Let's try this in Julia:

using Flux, LinearAlgebra, Polynomials, Plots

const n = 100
# target polynomial
c = ChebyshevT([-1,0,-2,0,1,0,1,2,3])
target = convert(Polynomial, c)
plot(target, (-1.,1.)...,label="target")

This is our target convolution $C_{target}$ represented as a polynomial by (17). We can check with the comand length(target.coeffs) that the kernel size of this convolution is 9. Now we will create a dataset made of samples $({\bf x} , C_{target} {\bf x})$ for randoms ${\bf x}$:

# mapping polynomial to circulant matrix
S = circshift(Matrix{Float64}(I, n, n),(1,0))
param = zeros(n)
param[1:9] = target.coeffs
Circulant = param
for k in 1:n-1
Circulant = hcat(Circulant, S^k*param)
end

# creating dataset with 3000 samples
bs = 3000
x = randn(Float32,n,1,bs)
y = convert(Array{Float32},
reshape(transpose(Circulant)*dropdims(x;dims=2),(n,1,bs))
)
data = [(x,y)]

Our task now is to learn $C_{target}$ from this dataset with a neural network with 7 convolutional layers with kernels of size 3.

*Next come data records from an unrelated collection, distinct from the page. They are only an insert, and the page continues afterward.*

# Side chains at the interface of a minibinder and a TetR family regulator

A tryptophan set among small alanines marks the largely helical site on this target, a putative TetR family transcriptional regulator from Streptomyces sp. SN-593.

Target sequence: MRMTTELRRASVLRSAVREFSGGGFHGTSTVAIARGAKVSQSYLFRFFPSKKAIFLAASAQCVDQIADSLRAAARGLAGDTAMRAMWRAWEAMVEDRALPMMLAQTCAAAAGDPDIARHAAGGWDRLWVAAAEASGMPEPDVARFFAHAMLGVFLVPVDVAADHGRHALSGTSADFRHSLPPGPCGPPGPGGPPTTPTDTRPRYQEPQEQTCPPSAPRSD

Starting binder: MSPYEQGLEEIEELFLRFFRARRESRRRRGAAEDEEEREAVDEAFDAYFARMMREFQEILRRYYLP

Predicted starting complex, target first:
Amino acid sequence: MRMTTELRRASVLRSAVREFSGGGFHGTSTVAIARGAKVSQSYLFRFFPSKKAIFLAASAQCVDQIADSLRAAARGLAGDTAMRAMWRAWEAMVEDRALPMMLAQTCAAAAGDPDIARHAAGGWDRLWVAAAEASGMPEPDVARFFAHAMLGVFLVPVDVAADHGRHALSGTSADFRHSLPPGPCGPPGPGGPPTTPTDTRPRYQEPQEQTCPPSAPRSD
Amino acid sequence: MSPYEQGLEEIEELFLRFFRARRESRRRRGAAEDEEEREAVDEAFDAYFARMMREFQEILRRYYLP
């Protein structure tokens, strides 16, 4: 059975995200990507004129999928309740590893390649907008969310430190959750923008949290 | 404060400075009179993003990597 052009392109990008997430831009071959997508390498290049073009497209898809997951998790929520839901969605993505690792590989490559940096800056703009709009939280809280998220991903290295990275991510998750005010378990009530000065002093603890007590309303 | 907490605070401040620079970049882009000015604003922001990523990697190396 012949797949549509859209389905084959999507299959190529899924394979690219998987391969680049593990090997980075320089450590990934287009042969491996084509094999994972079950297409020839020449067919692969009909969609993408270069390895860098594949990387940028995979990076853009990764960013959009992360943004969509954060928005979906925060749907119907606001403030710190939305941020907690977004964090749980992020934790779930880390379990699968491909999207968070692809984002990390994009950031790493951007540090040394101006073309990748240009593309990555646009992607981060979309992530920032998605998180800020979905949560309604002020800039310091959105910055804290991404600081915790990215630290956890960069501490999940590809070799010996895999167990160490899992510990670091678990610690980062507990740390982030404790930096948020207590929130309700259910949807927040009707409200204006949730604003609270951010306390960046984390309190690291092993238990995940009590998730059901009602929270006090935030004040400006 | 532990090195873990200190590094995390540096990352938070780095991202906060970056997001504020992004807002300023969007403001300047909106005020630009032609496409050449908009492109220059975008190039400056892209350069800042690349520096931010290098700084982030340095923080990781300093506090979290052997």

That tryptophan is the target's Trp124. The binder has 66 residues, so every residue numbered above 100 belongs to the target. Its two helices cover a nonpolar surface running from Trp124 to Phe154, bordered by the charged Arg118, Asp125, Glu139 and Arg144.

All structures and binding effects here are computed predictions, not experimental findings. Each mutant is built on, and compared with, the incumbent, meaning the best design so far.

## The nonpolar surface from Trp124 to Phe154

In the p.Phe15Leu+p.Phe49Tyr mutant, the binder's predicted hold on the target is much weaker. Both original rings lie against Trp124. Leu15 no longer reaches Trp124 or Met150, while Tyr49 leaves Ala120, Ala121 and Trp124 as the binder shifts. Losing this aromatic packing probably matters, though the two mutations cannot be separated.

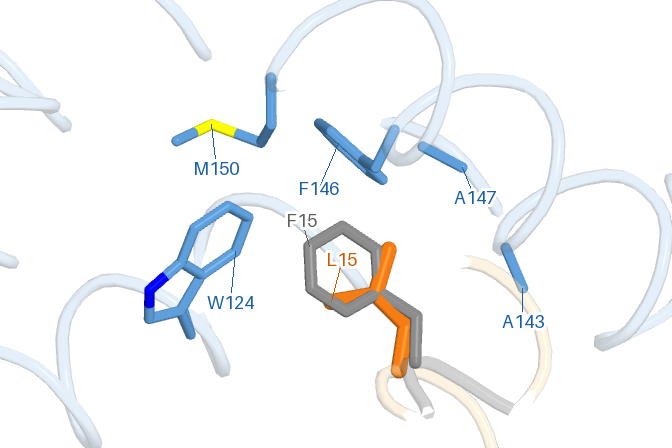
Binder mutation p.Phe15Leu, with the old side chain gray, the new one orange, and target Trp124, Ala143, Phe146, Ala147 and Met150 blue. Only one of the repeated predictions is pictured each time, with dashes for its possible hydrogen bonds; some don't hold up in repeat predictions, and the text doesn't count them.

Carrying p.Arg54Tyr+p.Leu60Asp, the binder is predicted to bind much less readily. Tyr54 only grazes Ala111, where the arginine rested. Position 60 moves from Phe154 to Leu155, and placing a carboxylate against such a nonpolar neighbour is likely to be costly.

# padding function to work modulo n
last = size(x,1)
xl = selectdim(x,1,last-l+1:last)
xr = selectdim(x,1,1:r)
cat(xl, x, xr, dims=1)
end

# neural network with 7 convolution layers
model = Chain(
CrossCor((3,),1=>1,bias=Flux.Zeros()),
CrossCor((3,),1=>1,bias=Flux.Zeros()),
CrossCor((3,),1=>1,bias=Flux.Zeros()),
CrossCor((3,),1=>1,bias=Flux.Zeros()),
CrossCor((3,),1=>1,bias=Flux.Zeros()),
CrossCor((3,),1=>1,bias=Flux.Zeros()),
CrossCor((3,),1=>1,bias=Flux.Zeros())
)

# MSE loss
loss(x, y) = Flux.Losses.mse(model(x), y)
loss_vector = Vector{Float32}()
logging_loss() = push!(loss_vector, loss(x, y))
ps = Flux.params(model)
# training loop
n_epochs = 1700
for epochs in 1:n_epochs
Flux.train!(loss, ps, data, opt, cb=logging_loss)
if epochs % 50 == 0
println("Epoch: ", epochs, " | Loss: ", loss(x,y))
end
end

By running this code, you can check that the network is training. Now, we check that the trained network with 7 layers of convolutions with kernels of size 3 is close to the target convolution with kernel size 9. To do this, we extract the weights of each layer and map it back to a polynomial thanks to (17) and then we multiply the polynomials to get the polynomial associated with the stacked layers. This is done below:

pred = Polynomial([1])
for p in ps
if typeof(p) <: Array
pred *= Polynomial([p...])
end
end
plot(target, (-1.,1.)...,label="target")
ylims!((-10,10))
plot!(pred, (-1.,1.)...,label="pred")

We see that we get a pretty good approximation of our target polynomial. Below is the a gif showing the convergence of our network towards the target:

By stacking convolutions with kernel of size 3, we obtained a network with a receptive field of size 9.